Exercise prompt:
Return each line below holding the string "plausibly".

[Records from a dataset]

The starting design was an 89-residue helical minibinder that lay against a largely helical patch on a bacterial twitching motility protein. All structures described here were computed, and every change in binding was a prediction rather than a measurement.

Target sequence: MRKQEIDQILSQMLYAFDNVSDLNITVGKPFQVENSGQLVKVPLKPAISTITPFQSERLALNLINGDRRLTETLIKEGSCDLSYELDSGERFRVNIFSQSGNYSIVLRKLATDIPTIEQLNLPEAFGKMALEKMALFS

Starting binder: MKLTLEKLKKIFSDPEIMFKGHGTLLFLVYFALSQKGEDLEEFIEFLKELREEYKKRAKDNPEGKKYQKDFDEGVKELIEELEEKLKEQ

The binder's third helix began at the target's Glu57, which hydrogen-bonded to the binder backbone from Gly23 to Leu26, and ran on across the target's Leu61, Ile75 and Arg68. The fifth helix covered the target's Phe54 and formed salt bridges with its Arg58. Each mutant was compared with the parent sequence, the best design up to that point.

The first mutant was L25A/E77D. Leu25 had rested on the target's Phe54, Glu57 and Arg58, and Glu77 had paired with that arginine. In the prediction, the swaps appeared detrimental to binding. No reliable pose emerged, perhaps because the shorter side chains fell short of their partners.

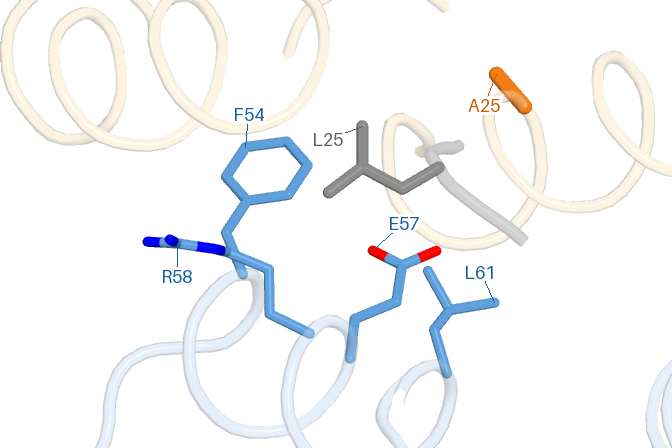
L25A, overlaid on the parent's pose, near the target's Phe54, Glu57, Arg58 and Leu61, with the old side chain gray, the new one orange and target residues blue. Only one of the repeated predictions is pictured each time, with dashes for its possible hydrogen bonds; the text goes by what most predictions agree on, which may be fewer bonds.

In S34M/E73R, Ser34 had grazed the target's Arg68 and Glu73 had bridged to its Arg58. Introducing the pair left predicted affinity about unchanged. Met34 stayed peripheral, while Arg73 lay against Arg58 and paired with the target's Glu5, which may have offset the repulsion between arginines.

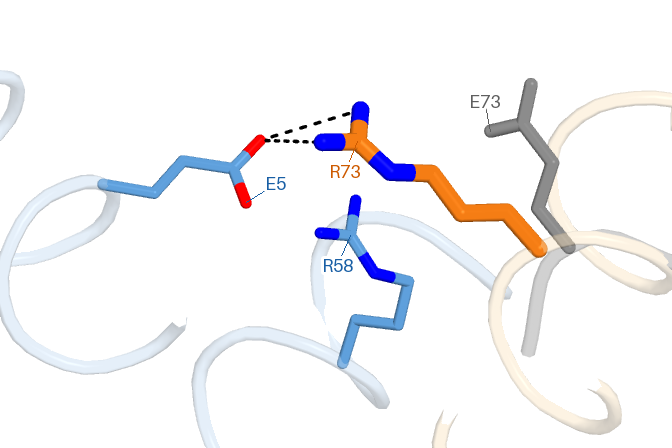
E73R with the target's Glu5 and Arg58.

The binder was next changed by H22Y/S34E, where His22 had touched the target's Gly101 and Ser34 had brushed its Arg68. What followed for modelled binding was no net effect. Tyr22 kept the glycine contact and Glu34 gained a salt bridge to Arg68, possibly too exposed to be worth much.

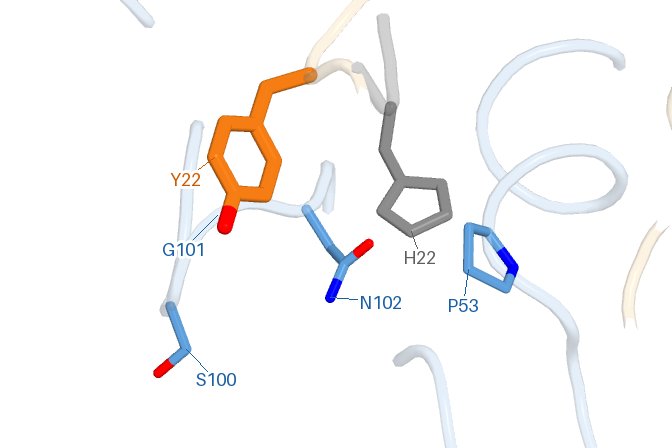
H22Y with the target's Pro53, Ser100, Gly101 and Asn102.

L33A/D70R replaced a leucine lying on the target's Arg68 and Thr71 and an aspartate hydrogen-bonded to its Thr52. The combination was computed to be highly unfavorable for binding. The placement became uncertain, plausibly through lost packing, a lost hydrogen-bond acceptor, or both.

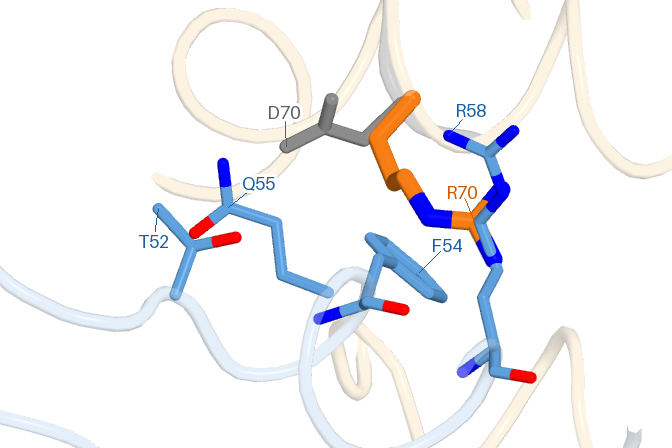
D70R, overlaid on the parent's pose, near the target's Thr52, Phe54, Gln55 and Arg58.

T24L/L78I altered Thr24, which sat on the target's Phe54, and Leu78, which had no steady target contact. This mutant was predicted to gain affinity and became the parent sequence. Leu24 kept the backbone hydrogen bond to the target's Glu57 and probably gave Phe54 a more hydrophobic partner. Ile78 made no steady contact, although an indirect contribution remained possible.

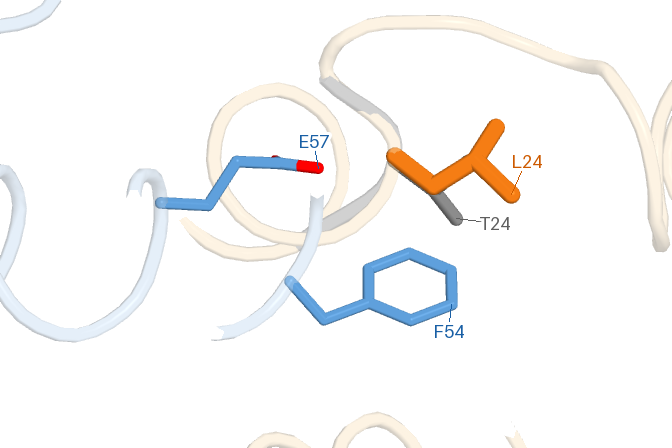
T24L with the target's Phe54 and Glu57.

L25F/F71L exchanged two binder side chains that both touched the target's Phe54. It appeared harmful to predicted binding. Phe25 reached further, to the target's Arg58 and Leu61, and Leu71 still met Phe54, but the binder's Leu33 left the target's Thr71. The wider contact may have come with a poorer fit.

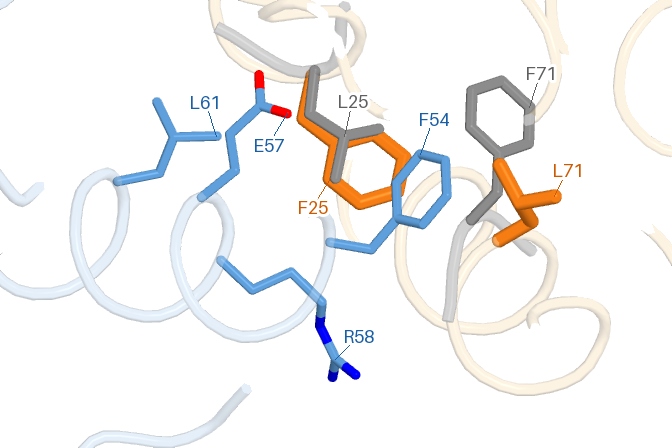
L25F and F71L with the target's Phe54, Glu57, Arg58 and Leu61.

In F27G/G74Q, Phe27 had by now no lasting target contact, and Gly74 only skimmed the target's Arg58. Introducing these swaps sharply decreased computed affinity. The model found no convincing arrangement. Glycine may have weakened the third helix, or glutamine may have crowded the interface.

==

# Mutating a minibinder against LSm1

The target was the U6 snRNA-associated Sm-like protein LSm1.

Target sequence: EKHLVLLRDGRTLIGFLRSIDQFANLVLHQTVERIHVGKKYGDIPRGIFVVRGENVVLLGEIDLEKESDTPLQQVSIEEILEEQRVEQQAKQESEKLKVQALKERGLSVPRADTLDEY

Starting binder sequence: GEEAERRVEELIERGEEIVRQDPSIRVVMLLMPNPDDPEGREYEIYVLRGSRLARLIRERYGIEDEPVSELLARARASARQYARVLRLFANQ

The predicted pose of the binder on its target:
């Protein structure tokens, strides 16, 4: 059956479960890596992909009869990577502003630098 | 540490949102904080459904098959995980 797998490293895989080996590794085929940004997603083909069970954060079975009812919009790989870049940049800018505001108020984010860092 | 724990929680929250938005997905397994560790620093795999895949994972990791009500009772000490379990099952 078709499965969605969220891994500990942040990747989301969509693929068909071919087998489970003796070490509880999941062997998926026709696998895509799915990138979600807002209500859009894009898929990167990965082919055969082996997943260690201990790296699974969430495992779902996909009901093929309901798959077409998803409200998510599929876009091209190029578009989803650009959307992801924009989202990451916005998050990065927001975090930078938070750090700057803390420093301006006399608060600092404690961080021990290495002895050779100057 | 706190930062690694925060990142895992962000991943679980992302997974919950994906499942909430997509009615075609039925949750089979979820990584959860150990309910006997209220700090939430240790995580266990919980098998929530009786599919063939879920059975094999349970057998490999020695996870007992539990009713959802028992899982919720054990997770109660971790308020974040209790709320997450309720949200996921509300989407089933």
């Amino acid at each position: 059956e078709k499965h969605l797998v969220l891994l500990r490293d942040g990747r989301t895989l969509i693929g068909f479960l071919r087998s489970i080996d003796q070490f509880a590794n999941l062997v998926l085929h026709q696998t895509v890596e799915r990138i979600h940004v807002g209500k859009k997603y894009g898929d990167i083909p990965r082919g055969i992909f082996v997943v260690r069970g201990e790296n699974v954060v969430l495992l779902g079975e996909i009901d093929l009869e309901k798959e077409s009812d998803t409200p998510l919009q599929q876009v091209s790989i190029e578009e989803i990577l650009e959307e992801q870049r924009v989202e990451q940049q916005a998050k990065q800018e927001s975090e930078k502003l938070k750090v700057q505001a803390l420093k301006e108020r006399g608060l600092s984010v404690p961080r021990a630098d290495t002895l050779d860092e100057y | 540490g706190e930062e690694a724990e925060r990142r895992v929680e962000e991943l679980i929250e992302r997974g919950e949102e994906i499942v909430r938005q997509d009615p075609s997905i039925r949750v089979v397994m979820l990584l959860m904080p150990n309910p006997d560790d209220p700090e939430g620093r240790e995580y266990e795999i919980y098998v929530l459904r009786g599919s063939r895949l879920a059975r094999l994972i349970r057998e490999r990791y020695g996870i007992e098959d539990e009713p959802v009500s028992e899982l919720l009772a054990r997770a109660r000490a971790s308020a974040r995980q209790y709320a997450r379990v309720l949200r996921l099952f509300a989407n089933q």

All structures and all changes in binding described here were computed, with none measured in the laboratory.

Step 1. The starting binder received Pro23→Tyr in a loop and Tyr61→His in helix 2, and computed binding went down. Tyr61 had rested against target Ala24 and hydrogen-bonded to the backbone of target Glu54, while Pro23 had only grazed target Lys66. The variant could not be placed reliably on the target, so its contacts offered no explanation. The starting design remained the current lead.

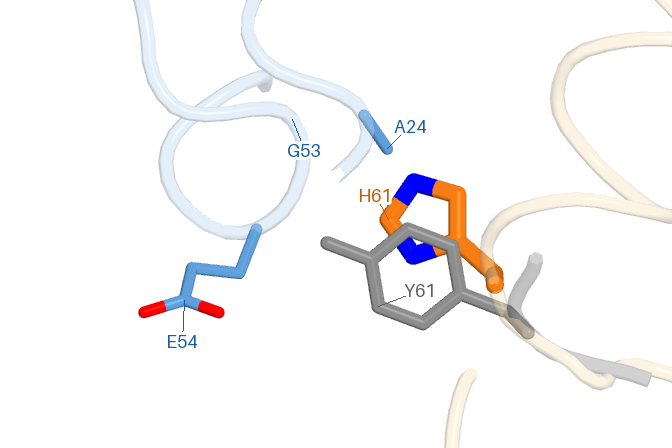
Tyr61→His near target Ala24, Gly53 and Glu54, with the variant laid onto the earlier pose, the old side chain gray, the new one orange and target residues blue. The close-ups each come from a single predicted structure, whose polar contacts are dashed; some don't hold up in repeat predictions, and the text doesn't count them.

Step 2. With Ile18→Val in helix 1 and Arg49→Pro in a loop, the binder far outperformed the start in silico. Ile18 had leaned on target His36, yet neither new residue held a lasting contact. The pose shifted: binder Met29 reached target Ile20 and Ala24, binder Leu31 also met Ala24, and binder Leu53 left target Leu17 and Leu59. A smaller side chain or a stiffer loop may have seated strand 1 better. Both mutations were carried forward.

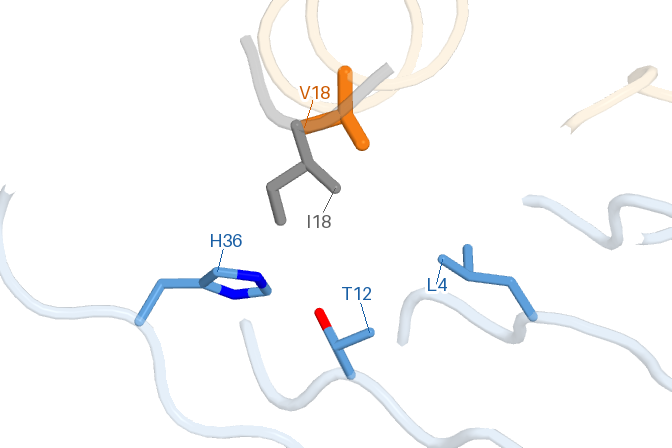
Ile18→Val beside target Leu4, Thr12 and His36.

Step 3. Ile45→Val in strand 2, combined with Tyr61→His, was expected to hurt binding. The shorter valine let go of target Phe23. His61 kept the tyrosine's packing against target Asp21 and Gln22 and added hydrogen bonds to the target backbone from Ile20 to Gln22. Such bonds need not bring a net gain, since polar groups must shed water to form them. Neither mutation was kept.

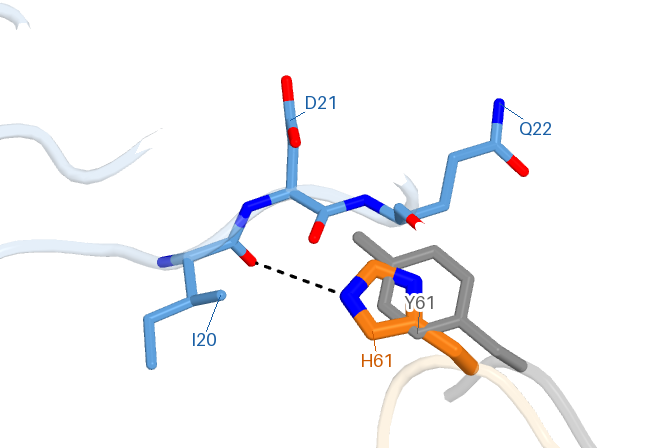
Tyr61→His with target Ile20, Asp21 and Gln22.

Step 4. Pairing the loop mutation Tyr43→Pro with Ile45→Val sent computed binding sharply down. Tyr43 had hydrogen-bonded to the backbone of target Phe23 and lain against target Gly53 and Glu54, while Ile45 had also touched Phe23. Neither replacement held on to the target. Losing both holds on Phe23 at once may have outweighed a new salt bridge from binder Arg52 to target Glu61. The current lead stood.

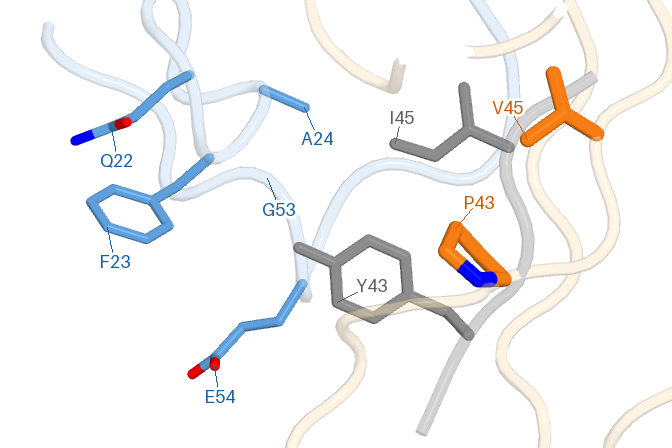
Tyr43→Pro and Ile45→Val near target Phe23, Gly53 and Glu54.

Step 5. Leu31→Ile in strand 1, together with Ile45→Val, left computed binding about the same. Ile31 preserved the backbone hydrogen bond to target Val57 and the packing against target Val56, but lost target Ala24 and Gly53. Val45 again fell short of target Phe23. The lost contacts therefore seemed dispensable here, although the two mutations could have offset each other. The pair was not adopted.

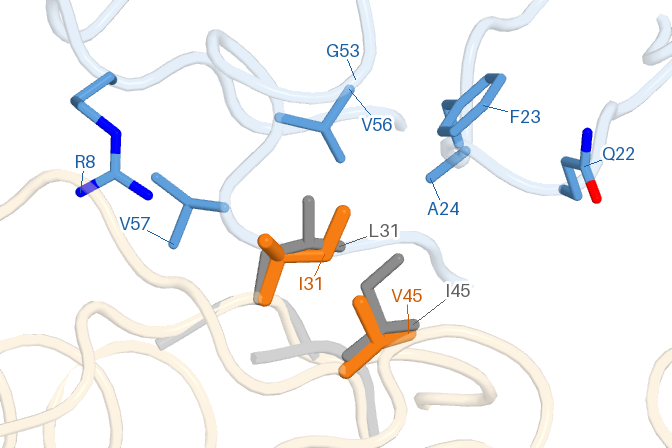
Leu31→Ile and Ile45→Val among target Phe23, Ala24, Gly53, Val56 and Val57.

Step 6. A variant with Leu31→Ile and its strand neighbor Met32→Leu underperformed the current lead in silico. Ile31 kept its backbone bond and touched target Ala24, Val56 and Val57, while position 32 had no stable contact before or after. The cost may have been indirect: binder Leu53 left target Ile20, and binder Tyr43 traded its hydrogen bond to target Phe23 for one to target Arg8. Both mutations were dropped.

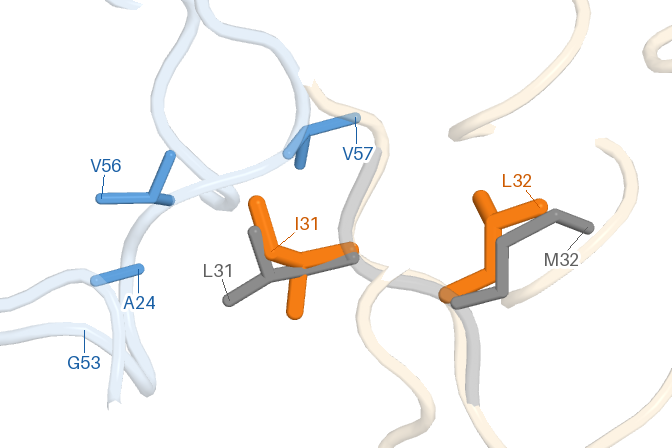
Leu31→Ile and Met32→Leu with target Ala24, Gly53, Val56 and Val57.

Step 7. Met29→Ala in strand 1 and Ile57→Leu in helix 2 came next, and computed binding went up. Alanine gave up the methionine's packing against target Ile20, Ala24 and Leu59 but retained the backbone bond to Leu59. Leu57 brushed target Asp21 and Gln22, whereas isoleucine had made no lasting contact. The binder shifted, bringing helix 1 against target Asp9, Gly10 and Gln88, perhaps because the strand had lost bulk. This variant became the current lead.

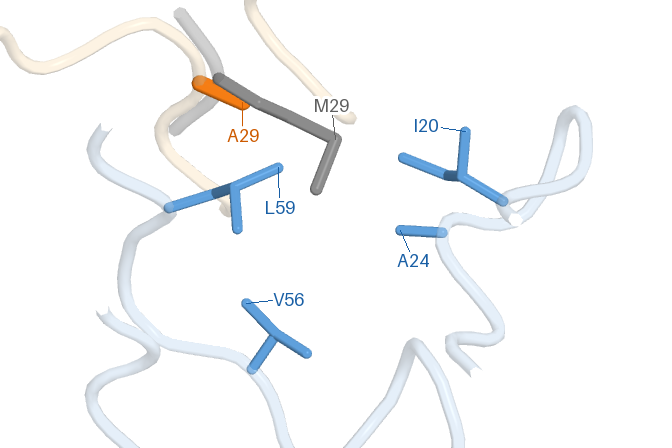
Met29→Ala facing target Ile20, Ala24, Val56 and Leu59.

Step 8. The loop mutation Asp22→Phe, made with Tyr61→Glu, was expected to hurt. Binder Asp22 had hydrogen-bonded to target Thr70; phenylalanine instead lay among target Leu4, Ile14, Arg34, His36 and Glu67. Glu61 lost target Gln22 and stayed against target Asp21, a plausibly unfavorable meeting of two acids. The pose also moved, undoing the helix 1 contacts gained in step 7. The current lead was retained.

Exercise solution:
L33A/D70R replaced a leucine lying on the target's Arg68 and Thr71 and an aspartate hydrogen-bonded to its Thr52. The combination was computed to be highly unfavorable for binding. The placement became uncertain, plausibly through lost packing, a lost hydrogen-bond acceptor, or both.
Step 8. The loop mutation Asp22→Phe, made with Tyr61→Glu, was expected to hurt. Binder Asp22 had hydrogen-bonded to target Thr70; phenylalanine instead lay among target Leu4, Ile14, Arg34, His36 and Glu67. Glu61 lost target Gln22 and stayed against target Asp21, a plausibly unfavorable meeting of two acids. The pose also moved, undoing the helix 1 contacts gained in step 7. The current lead was retained.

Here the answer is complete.